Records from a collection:
☆ ☆ ☆ ☆ ☆ ☆ ☆
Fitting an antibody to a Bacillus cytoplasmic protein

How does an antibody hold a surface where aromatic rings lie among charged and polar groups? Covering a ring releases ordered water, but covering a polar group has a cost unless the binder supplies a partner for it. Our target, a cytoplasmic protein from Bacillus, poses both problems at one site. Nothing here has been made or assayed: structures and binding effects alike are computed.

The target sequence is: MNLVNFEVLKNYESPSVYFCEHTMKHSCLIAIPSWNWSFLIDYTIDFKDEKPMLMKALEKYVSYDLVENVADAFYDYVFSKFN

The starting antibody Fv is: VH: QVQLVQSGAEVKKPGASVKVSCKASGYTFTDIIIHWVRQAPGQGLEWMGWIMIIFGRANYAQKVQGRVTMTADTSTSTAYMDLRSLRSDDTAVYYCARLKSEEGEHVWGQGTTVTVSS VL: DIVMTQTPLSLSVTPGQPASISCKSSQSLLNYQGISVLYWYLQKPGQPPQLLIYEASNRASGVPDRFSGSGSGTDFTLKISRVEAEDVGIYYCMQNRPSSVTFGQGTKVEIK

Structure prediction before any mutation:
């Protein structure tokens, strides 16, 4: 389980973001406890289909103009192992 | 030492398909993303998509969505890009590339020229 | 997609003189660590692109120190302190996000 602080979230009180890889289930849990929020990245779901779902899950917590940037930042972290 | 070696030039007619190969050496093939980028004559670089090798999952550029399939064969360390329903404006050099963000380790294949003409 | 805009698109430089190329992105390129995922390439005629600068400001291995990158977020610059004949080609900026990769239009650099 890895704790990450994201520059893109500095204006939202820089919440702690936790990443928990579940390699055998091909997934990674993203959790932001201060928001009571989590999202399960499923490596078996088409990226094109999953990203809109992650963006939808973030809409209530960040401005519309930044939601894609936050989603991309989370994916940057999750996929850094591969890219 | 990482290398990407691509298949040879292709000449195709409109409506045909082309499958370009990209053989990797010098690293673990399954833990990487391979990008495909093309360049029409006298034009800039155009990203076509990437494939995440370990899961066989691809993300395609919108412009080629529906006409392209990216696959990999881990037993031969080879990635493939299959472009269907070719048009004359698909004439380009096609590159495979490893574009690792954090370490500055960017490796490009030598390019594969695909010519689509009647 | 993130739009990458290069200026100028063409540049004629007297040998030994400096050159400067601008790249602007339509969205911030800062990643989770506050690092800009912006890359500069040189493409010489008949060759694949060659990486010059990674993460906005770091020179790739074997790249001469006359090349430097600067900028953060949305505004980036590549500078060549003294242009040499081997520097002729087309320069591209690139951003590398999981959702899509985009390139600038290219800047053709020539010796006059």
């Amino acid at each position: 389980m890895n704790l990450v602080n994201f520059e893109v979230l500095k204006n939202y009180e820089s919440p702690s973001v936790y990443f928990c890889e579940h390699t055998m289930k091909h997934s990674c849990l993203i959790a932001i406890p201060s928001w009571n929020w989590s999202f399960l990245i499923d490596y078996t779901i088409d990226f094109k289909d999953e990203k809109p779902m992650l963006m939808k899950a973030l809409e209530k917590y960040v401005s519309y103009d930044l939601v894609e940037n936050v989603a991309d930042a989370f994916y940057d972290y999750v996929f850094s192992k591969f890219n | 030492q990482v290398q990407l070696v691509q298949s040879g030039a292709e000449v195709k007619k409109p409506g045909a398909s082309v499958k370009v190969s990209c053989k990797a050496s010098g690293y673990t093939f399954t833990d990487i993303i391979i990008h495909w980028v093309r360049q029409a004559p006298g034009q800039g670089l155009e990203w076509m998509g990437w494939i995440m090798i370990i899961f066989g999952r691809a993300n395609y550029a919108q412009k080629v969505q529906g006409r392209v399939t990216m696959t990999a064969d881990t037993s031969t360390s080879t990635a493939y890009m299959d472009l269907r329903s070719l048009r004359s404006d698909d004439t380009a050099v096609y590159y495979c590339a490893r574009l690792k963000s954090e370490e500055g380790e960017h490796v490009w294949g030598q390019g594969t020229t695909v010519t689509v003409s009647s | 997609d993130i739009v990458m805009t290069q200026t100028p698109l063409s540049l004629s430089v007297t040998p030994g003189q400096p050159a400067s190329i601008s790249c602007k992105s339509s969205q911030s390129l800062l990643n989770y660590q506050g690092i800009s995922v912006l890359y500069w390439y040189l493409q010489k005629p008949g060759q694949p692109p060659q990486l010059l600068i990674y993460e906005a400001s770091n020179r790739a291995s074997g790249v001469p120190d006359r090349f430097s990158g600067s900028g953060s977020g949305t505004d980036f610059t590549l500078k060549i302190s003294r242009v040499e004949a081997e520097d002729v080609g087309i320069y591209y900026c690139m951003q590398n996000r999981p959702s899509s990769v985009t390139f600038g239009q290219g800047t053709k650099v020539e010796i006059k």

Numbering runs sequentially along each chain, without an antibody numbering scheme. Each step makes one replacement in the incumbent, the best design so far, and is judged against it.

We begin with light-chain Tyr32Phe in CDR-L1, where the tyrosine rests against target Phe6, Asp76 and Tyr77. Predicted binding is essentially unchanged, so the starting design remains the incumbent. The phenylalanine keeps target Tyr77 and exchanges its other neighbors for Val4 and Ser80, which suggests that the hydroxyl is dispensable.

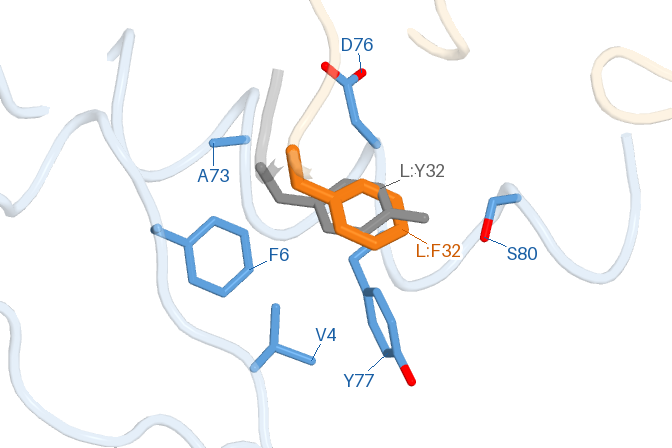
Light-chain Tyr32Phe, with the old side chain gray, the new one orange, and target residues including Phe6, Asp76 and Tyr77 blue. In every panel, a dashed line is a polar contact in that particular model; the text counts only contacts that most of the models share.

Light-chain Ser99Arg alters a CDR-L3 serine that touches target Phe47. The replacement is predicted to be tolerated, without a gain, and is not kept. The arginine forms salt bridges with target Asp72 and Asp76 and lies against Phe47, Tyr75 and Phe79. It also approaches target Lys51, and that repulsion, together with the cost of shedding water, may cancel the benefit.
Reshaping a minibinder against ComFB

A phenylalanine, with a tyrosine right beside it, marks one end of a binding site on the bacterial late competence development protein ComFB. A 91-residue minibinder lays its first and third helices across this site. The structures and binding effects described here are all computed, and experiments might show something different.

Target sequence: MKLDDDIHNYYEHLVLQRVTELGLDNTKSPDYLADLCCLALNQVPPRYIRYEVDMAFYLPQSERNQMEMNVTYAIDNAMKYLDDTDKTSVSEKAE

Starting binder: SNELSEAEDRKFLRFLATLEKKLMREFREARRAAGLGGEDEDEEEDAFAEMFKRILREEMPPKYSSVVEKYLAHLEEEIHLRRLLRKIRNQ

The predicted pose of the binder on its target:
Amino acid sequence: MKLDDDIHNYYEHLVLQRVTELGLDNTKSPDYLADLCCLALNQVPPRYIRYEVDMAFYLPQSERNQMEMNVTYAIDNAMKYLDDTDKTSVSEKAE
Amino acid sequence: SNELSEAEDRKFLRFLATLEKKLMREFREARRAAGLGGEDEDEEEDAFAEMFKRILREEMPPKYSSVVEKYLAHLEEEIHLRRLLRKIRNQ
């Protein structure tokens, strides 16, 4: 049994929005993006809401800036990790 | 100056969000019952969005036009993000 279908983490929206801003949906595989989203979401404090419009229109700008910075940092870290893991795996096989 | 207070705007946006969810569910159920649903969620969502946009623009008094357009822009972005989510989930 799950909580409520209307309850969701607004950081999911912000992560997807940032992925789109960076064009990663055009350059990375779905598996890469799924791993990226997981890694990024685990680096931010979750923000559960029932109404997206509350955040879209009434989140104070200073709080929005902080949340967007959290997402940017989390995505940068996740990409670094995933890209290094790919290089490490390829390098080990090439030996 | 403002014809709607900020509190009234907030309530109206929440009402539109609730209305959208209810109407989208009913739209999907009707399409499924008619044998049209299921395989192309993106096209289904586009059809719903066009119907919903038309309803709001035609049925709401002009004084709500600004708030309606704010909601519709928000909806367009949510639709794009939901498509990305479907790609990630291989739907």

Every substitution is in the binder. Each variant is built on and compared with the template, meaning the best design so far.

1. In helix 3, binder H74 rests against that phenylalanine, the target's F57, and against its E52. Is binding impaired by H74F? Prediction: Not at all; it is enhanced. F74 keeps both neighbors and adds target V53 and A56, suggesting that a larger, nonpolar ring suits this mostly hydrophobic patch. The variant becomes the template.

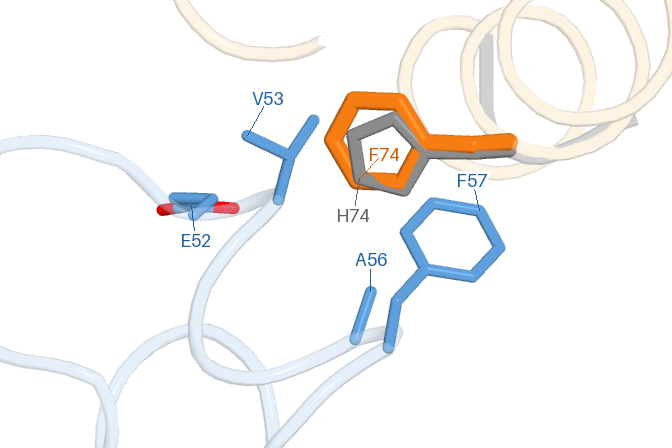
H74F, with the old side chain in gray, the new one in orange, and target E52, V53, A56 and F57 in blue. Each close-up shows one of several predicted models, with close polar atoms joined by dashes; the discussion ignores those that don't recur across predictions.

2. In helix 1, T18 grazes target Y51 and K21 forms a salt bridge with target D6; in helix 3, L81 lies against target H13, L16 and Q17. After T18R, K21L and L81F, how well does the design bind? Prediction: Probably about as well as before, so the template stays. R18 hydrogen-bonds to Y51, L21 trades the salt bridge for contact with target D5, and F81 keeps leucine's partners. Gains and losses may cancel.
☆ ☆ ☆ ☆ ☆ ☆ ☆
What is required: Copying begins at the line that holds "H74F, with the" and ends at the last line of the data above, with both included and each line kept exactly.

Solution to the problem:
H74F, with the old side chain in gray, the new one in orange, and target E52, V53, A56 and F57 in blue. Each close-up shows one of several predicted models, with close polar atoms joined by dashes; the discussion ignores those that don't recur across predictions.

2. In helix 1, T18 grazes target Y51 and K21 forms a salt bridge with target D6; in helix 3, L81 lies against target H13, L16 and Q17. After T18R, K21L and L81F, how well does the design bind? Prediction: Probably about as well as before, so the template stays. R18 hydrogen-bonds to Y51, L21 trades the salt bridge for contact with target D5, and F81 keeps leucine's partners. Gains and losses may cancel.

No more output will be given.